Self-driving rigs for USPS
Navistar modified truck. © TuSimple.
The United States Postal Service (USPS) is about to test self-driving mail shipment. Over a two-week period, California start-up TuSimple, a self-driving trucking company, will be hauling mail between USPS’s distribution centres in Dallas, Texas and Phoenix, Arizona. The 1,700km run will be covered by TuSimple’s autonomus rigs in about 22 hours, at an average speed of 80km/h. As usual for this kind of test, a person will be on board for safety purposes. TuSimple uses modified Navistar trucks that, like Tesla’s vehicles, navigate based on cameras rather than LiDAR, though each truck does have two LiDAR sensors on board. Cameras can see up to 1km ahead, while LiDARs are limited to 300m.

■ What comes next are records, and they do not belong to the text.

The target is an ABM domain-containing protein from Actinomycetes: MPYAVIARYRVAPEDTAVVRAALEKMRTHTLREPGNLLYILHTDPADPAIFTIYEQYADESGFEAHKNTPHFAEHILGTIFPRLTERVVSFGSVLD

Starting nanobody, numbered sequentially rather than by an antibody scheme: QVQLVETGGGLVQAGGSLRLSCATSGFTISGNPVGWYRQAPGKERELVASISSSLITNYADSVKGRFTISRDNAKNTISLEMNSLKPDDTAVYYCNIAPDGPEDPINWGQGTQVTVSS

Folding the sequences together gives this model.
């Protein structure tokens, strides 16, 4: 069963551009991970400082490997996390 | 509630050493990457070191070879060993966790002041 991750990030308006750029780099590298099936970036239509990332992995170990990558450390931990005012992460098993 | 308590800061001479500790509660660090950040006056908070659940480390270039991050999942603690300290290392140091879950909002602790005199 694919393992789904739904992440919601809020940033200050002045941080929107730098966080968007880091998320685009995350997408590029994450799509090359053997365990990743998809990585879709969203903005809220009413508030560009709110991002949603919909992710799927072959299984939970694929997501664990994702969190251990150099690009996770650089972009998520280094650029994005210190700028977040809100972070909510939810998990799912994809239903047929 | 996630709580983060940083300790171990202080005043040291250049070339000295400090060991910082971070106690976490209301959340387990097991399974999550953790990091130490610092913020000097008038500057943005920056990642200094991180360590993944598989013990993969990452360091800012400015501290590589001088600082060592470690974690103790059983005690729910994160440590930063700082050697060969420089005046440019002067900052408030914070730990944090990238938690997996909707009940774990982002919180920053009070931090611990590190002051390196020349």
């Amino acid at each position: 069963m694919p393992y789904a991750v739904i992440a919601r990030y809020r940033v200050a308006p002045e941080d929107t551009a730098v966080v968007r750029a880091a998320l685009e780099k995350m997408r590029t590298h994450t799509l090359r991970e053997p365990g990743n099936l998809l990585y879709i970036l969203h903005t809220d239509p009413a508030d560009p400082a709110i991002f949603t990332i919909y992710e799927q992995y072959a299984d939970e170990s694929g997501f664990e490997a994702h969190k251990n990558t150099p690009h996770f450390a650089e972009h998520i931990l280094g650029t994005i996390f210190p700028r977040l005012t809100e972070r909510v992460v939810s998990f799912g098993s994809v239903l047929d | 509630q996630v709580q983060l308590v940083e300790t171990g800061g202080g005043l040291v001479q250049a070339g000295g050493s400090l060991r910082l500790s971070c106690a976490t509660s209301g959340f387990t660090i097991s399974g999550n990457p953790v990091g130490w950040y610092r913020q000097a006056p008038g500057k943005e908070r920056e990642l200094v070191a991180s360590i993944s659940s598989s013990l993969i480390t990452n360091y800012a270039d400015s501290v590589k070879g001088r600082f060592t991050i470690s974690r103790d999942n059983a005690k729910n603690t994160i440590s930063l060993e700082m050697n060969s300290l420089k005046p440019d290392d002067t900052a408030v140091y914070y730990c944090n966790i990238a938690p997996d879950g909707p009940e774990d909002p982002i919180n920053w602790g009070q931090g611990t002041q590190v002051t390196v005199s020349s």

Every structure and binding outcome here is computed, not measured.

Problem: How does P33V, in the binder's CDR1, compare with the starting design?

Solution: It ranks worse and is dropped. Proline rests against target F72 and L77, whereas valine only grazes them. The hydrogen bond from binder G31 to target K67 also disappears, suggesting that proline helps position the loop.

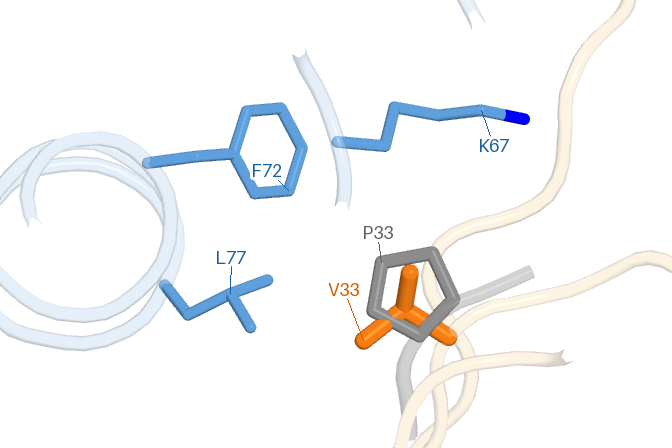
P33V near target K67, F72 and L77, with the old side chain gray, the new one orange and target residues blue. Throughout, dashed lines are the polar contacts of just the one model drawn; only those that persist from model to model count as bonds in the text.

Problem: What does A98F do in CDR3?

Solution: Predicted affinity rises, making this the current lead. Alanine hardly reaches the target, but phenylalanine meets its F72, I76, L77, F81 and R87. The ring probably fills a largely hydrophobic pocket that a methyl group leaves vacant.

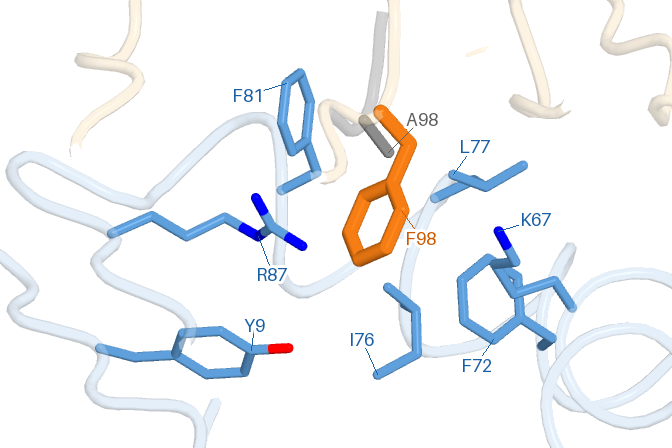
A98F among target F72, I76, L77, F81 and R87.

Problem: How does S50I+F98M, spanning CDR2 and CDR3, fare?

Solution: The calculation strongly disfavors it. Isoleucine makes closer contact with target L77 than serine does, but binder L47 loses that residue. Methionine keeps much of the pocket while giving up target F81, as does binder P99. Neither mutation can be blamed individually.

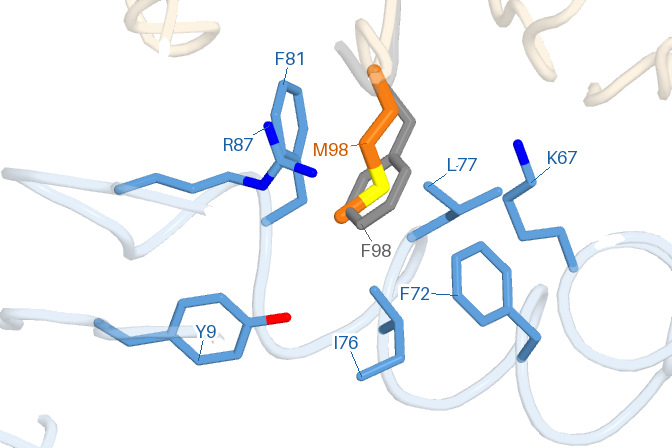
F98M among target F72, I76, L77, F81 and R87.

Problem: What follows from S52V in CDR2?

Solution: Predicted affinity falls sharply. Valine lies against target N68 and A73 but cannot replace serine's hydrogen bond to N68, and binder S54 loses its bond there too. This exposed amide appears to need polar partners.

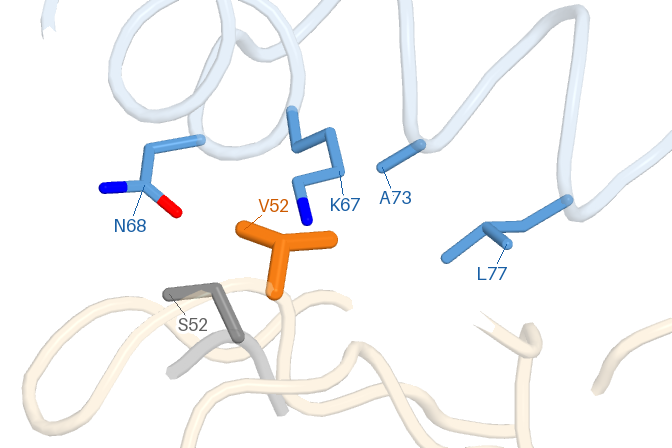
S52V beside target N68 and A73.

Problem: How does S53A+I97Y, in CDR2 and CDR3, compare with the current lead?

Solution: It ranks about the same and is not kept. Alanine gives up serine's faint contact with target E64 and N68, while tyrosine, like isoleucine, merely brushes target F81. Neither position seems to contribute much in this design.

USPS spends some 4 billion dollars per year on ground transportation services through trucking contractors, and this cost is climbing due to a general shortage of truck drivers. In 2018, the trucking industry estimated that 50,000 additional truck drivers would be needed to fill the trucking gap in the United States. Self-driving rigs could help save hundreds of millions of dollars by eliminating the need for drivers, and by obviating motor vehicle operator hours of work regulations. Last year, USPS posted a 3.9 billion dollar deficit.
⇨ The Verge, “US Postal Service will use autonomous big rigs to ship mail in new test.”